Ainda assim, atualmente, as vozes contra a experimentação animal ecoam cada vez mais. Com inúmeras petições a exigir o fim do uso de animais em contexto científico, procuram-se alternativas. Estas alternativas já existem? A resposta é sim e não. De acordo com diversos cientistas, culturas de células e modelos de órgãos são uma das alternativas viáveis para o uso de animais, no entanto, as respostas devem ainda assim ser testadas em outros organismos multicelulares antes de serem aplicadas em humanos.

O projeto Athena (Advanced Tissue-engineered Human External Network Analyzer), criado pelo Los Alamos National Laboratory (EUA), é um dos grupos pioneiros na conceção de simuladores de órgãos para a medição da resposta a fármacos. No Porto (I3S), Pedro Granja e a sua equipa trabalham para a conceção de modelos da mucosa gástrica e intestinal, um contributo para um futuro com investigação científica independente de animais.

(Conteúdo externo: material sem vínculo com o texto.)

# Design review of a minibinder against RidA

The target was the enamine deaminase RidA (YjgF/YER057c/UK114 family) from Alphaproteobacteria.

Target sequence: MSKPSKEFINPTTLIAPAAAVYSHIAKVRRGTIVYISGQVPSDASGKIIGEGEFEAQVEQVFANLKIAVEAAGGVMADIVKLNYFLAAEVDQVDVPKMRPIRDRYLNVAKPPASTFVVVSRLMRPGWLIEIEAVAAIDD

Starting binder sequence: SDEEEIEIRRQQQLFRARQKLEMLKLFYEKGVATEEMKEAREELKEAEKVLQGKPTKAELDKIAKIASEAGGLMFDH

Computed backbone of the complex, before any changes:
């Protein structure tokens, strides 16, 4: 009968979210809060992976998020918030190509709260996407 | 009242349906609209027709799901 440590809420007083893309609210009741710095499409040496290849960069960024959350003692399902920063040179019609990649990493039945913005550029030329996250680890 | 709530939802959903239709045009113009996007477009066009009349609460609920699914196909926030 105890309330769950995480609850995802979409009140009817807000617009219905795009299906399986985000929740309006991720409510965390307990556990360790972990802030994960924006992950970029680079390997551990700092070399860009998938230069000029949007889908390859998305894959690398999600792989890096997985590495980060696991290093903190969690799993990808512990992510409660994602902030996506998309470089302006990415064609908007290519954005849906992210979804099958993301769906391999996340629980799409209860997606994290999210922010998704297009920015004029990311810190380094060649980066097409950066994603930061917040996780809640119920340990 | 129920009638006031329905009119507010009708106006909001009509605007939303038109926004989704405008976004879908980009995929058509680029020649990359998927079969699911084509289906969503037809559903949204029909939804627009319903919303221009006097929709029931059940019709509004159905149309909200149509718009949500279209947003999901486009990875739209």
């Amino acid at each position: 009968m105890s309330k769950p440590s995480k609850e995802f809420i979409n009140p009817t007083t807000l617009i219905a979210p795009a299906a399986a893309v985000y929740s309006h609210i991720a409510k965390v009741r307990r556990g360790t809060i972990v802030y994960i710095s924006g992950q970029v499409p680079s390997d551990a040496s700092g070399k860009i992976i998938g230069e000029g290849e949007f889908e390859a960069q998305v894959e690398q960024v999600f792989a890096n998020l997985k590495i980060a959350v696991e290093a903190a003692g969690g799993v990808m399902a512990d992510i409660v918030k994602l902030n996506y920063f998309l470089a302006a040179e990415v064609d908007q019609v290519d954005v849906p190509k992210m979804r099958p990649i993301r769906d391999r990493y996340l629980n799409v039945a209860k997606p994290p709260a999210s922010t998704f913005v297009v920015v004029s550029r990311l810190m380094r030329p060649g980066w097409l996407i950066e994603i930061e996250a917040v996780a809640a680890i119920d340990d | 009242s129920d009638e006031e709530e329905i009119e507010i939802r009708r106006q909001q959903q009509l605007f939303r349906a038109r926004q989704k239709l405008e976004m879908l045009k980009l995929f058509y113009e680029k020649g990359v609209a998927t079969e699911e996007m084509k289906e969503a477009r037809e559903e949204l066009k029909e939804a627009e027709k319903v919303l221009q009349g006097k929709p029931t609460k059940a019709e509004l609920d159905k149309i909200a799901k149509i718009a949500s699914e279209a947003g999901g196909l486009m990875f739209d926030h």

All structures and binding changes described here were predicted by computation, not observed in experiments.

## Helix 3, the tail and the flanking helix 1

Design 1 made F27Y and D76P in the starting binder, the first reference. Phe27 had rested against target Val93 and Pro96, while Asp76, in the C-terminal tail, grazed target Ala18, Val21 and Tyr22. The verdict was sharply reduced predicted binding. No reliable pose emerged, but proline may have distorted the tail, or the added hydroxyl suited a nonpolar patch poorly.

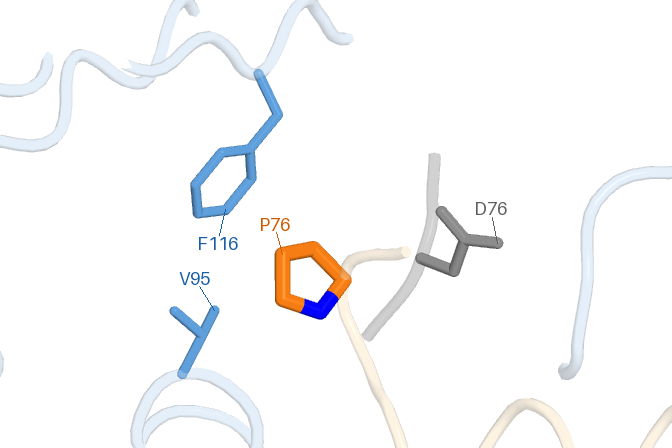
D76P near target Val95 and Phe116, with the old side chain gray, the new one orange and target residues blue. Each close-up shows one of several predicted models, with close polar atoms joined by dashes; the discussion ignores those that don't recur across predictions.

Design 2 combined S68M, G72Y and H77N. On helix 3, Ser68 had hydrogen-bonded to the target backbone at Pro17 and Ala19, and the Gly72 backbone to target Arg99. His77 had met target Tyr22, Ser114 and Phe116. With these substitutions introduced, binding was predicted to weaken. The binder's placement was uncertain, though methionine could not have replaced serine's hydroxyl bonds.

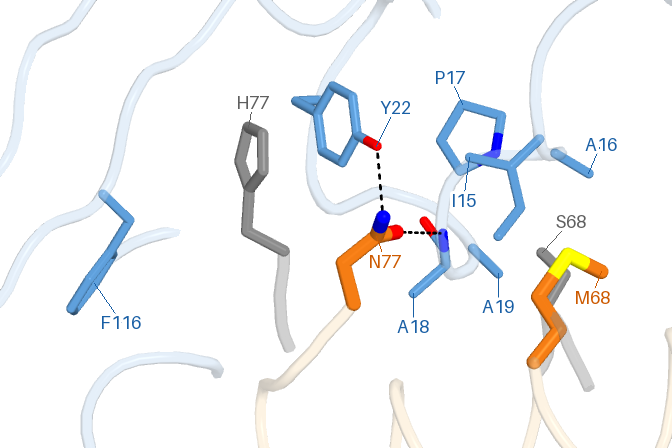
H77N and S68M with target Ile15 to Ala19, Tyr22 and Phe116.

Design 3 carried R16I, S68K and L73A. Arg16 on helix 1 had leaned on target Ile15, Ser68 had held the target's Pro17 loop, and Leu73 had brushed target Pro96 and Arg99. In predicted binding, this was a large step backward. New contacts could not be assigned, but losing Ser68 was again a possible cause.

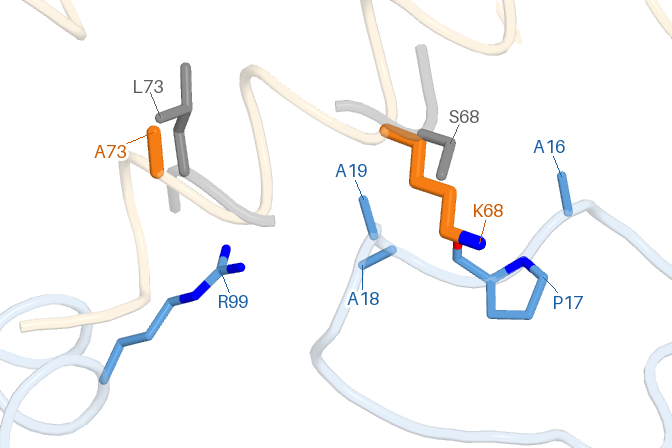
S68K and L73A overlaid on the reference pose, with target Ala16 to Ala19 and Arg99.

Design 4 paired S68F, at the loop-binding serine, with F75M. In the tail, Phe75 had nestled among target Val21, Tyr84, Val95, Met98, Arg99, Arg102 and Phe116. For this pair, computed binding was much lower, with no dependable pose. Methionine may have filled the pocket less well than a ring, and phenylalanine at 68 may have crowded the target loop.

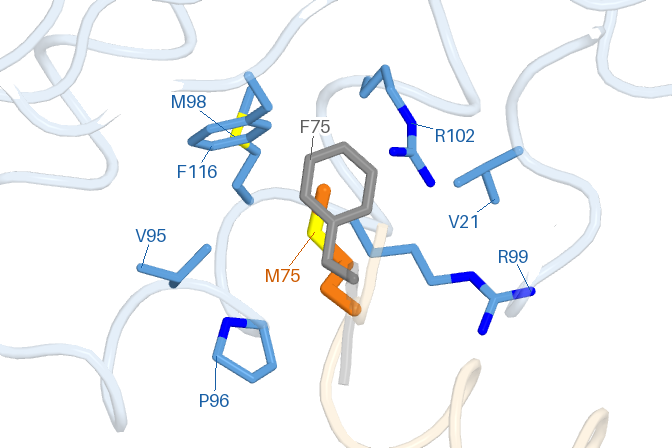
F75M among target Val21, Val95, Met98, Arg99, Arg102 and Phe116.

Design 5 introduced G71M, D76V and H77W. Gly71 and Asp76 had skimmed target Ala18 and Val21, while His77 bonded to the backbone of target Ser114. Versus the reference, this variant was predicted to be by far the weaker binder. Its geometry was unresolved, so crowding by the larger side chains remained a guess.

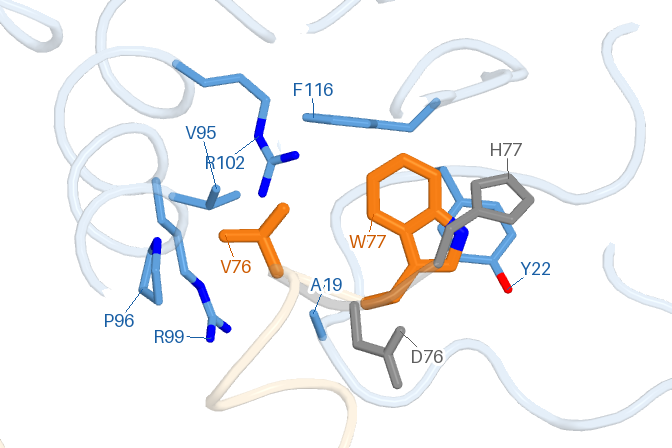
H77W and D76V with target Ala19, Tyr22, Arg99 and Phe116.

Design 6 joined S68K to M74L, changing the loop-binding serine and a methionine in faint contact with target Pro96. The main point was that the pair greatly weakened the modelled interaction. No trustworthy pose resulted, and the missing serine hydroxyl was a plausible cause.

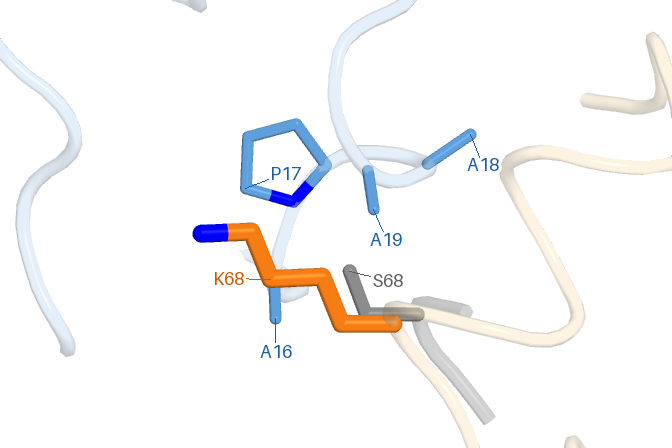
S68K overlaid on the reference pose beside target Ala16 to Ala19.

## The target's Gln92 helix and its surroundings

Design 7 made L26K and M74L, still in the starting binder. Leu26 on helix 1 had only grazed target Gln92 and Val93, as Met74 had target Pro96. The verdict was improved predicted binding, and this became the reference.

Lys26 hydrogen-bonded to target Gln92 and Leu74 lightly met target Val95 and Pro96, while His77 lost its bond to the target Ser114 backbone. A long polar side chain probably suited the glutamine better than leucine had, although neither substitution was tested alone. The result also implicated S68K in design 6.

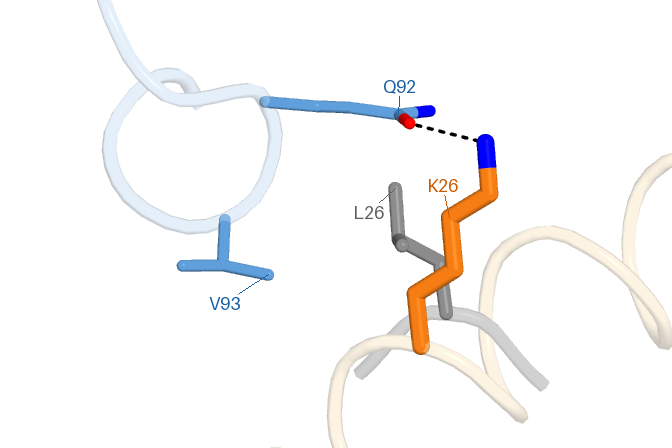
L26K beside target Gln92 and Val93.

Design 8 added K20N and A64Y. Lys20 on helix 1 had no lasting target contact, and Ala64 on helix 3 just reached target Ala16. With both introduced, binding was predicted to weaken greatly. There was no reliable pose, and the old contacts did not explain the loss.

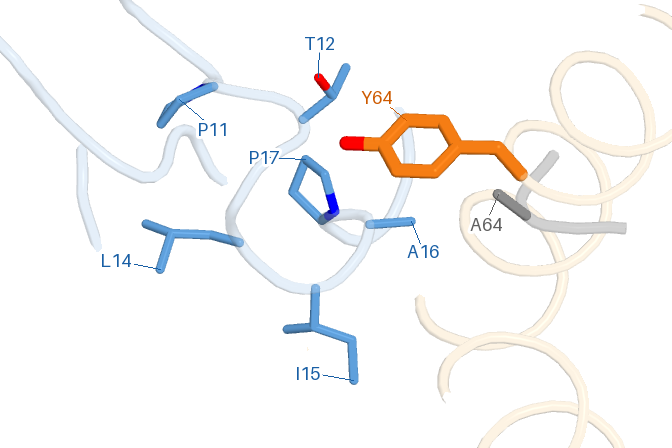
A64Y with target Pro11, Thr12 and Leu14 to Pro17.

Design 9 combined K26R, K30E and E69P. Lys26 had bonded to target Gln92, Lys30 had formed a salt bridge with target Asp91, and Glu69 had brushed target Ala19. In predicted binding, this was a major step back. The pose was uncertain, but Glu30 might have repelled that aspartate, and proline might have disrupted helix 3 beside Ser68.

Só no Porto, as diversas unidades de investigação possuem grupos a trabalhar com modelos animais no sentido de descodificar diversas doenças. No Instituto de Investigação e Inovação em Saúde da Universidade do Porto (i3S), o Dr. José Bessa e o seu grupo de investigação usam peixes-zebra para estudar os mecanismos moleculares envolvidos em diversas doenças pancreáticas como a diabetes; o grupo do Dr. Nuno dos Santos estuda interações entre hospedeiros e organismos patogénicos utilizando robalo como modelo animal; o grupo da Dra. Mónica Sousa usa rato como modelo para o estudo de doenças neurodegenerativas raras e lesões de espinal medula, mas existem muitos outros. No Centro Interdisciplinar de Investigação Marinha e Ambiental (CIIMAR), existem também grupos que usam modelos animais para o estudo de diversos processos evolutivos e resposta a poluentes, por exemplo.

A descoberta de muitos dos fármacos que conhecemos hoje e a investigação nas áreas do cancro, das perturbações mentais, das doenças infeciosas e de muitas outras áreas é dependente do uso de modelos animais. No entanto, é imperativa a busca por alternativas menos eticamente questionáveis e mais próximas da realidade.